The next we hear of William Sheaf is in about 1575 in the midst of a religious squabble between the vicar of Cranbrook, Richard Fletcher and John Stroud a dissenting preacher. According to one source William Sheaf sympathized with Stroud who as well as being a radical preacher was operating an illegal printing press somewhere in the parish of Cranbrook. In order to quell the brewing parish troubles Richard Fletcher (son of Richard Fletcher the vicar of Cranbrook and also a preacher) came from Rye to caution the people against ideas of reformation, but his sermon "did not calm the troubled spirits and a fierce contention followed, whereupon William Sheaf, one of the Church wardens, met the noisy disclaimers in a true John Bull-like manner with his feet firmly set and his head erect, and uttered these decided words "We WILL have Mr. Stroud to preach to us."

As William aged, we learn from the sources that he did not enjoy the best of health. On 17th July 1598 a jury of Cranbrook worthies were all indicted for contempt because on 3 May 1598, being sworn as jurors at a hundred leet held at the market cross in Cranbrook, they elected William Sheaf of Cranbrook, yeoman, to serve as hundred constable "although they knew him to be an infirm man incapable of discharging the office." The hundred constable was a parish law enforcement officer, usually part time and usually unpaid! The motives of the jury in electing William to this office can only be suspect, given his inability to perform the duties required. William would have been about 55 years of age.

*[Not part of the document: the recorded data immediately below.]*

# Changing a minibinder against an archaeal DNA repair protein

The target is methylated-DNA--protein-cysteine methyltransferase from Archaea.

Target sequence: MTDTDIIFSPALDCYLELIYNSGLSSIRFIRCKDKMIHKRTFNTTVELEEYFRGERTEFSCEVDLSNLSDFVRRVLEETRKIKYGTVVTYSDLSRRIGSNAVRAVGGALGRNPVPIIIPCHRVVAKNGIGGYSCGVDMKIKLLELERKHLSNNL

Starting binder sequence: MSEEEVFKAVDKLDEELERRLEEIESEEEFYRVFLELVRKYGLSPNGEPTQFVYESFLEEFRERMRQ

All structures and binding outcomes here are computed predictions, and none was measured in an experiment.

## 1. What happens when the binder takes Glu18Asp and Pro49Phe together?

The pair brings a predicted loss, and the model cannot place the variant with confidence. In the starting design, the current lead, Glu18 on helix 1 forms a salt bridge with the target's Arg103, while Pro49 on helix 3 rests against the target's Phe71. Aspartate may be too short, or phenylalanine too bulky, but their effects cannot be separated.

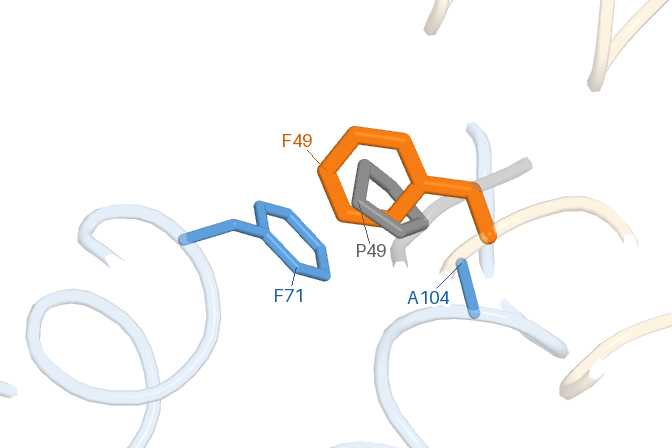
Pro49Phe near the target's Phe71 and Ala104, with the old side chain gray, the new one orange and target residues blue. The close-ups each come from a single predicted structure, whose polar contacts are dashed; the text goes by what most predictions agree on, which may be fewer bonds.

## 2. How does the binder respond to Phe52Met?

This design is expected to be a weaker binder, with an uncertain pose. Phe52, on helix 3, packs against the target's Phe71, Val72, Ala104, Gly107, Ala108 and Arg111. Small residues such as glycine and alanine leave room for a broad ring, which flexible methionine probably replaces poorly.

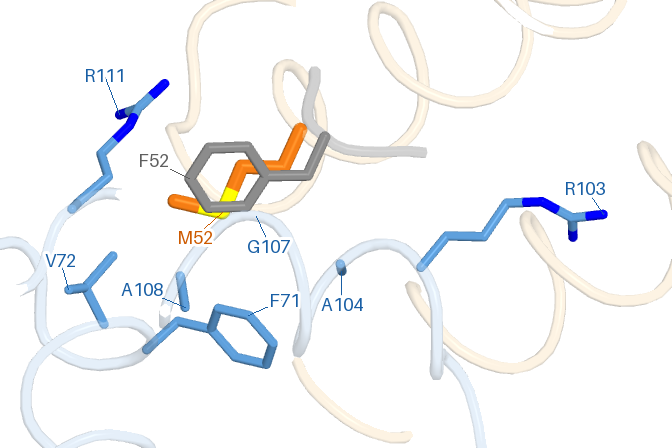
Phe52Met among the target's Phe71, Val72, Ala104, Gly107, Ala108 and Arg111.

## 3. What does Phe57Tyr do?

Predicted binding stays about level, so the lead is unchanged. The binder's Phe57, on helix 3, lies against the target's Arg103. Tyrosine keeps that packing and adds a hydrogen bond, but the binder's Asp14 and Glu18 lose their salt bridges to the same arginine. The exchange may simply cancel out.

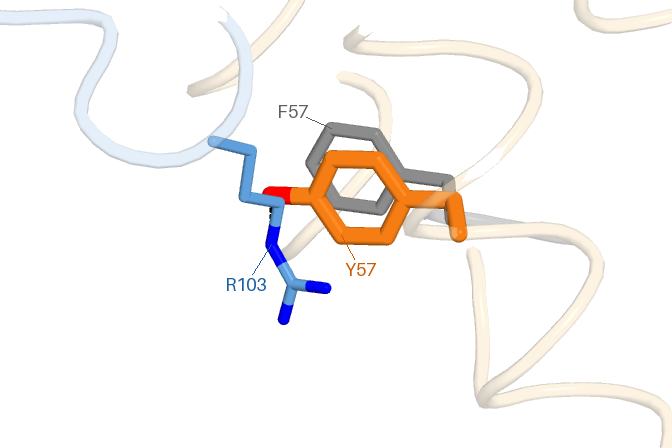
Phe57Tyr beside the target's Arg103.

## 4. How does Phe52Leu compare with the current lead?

William lived for almost another 20 years after this and died in December 1616. Interestingly we learn a lot about William's lifestyle from his very detailed will and his many bequests to his brother and sisters, nieces and nephews. We know for instance that living with him at the time of his death, his wife Katherine having died in 1611, were two sons of his cousin Peter Courthoppe. He was also in a position to be lending money as he bequeathed the above named Peter Courthoppe "the £20 I lent unto our Sovereign Lord James (King James 1 of England), and the privy seal which I have thereof." This presumably allowed the money to be given to Peter Courthoppe should the King ever decide to pay back his loan. As well as other numerous bequests of money, William left silver cups, spoons and salters; his book of martyrs and two bibles; feather beds and other furniture and pots and glasses. He also held significant amounts of property around Cranbrook and neighbouring towns which he distributed among his relatives. One of these properties was 'Old Wilsley', a beautiful timbered Wealden hall house and cloth hall, probably built in the 15th century. There is some suggestion it may have been built by the Courthoppe family. Certainly it is known that in 1569 Richard Courthoppe’s widow Anne married the Revd Thomas Lawes, whose will in 1594 left ‘Wylsley in Cranbrook’ to his daughter Katherine and her clothier husband William Sheafe. William left it to his nephew Edmund Sheaf, son of his brother (our direct ancestor) Thomas.

Old Wilsley, Cranbrook, Kent.
William was buried inside the church of St Dunstan in Cranbrook and a brass plate was placed in his honour. "William Sheaf after he had lived godly and christianly the space of 73 years he departed this life the 21 of December, 1616, and his body lies here buried"
Brass plate for William Sheaf, St Dunstan, Cranbrook.